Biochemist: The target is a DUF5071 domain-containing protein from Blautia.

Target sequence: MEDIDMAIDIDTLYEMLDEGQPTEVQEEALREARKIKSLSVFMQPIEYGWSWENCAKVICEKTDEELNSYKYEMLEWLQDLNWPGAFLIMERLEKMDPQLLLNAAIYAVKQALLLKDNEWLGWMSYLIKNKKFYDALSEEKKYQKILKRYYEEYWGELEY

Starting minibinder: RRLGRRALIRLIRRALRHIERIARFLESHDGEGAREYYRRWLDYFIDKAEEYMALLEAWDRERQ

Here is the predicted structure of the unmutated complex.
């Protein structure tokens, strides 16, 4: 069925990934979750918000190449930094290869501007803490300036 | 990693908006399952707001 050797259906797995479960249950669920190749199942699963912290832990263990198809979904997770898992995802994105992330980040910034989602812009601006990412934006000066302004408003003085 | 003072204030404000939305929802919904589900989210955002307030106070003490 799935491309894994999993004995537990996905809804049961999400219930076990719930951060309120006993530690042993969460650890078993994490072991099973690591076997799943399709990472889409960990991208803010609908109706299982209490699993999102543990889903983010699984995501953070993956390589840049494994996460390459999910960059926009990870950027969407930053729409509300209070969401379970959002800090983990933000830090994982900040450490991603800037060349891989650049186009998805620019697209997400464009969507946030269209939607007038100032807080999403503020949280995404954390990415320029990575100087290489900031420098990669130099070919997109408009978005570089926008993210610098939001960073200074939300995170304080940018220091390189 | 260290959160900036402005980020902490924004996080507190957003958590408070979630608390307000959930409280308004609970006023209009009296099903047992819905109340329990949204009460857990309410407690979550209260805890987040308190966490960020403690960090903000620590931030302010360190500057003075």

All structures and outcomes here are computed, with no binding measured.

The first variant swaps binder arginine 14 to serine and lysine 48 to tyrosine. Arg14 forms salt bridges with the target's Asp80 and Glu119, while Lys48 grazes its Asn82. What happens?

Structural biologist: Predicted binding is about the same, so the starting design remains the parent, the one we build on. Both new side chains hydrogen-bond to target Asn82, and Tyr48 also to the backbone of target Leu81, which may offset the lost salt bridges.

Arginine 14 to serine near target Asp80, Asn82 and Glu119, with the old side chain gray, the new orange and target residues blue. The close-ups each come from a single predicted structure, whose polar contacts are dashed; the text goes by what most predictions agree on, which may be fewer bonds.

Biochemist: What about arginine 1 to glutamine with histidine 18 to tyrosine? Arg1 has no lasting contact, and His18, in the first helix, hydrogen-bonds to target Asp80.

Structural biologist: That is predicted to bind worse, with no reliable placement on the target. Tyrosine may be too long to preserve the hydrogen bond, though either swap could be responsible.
*-*-*
Copy out each entry once more, character for character.

Biochemist: The target is a DUF5071 domain-containing protein from Blautia.

Target sequence: MEDIDMAIDIDTLYEMLDEGQPTEVQEEALREARKIKSLSVFMQPIEYGWSWENCAKVICEKTDEELNSYKYEMLEWLQDLNWPGAFLIMERLEKMDPQLLLNAAIYAVKQALLLKDNEWLGWMSYLIKNKKFYDALSEEKKYQKILKRYYEEYWGELEY

Starting minibinder: RRLGRRALIRLIRRALRHIERIARFLESHDGEGAREYYRRWLDYFIDKAEEYMALLEAWDRERQ

Here is the predicted structure of the unmutated complex.
């Protein structure tokens, strides 16, 4: 069925990934979750918000190449930094290869501007803490300036 | 990693908006399952707001 050797259906797995479960249950669920190749199942699963912290832990263990198809979904997770898992995802994105992330980040910034989602812009601006990412934006000066302004408003003085 | 003072204030404000939305929802919904589900989210955002307030106070003490 799935491309894994999993004995537990996905809804049961999400219930076990719930951060309120006993530690042993969460650890078993994490072991099973690591076997799943399709990472889409960990991208803010609908109706299982209490699993999102543990889903983010699984995501953070993956390589840049494994996460390459999910960059926009990870950027969407930053729409509300209070969401379970959002800090983990933000830090994982900040450490991603800037060349891989650049186009998805620019697209997400464009969507946030269209939607007038100032807080999403503020949280995404954390990415320029990575100087290489900031420098990669130099070919997109408009978005570089926008993210610098939001960073200074939300995170304080940018220091390189 | 260290959160900036402005980020902490924004996080507190957003958590408070979630608390307000959930409280308004609970006023209009009296099903047992819905109340329990949204009460857990309410407690979550209260805890987040308190966490960020403690960090903000620590931030302010360190500057003075």

All structures and outcomes here are computed, with no binding measured.

The first variant swaps binder arginine 14 to serine and lysine 48 to tyrosine. Arg14 forms salt bridges with the target's Asp80 and Glu119, while Lys48 grazes its Asn82. What happens?

Structural biologist: Predicted binding is about the same, so the starting design remains the parent, the one we build on. Both new side chains hydrogen-bond to target Asn82, and Tyr48 also to the backbone of target Leu81, which may offset the lost salt bridges.

Arginine 14 to serine near target Asp80, Asn82 and Glu119, with the old side chain gray, the new orange and target residues blue. The close-ups each come from a single predicted structure, whose polar contacts are dashed; the text goes by what most predictions agree on, which may be fewer bonds.

Biochemist: What about arginine 1 to glutamine with histidine 18 to tyrosine? Arg1 has no lasting contact, and His18, in the first helix, hydrogen-bonds to target Asp80.

Structural biologist: That is predicted to bind worse, with no reliable placement on the target. Tyrosine may be too long to preserve the hydrogen bond, though either swap could be responsible.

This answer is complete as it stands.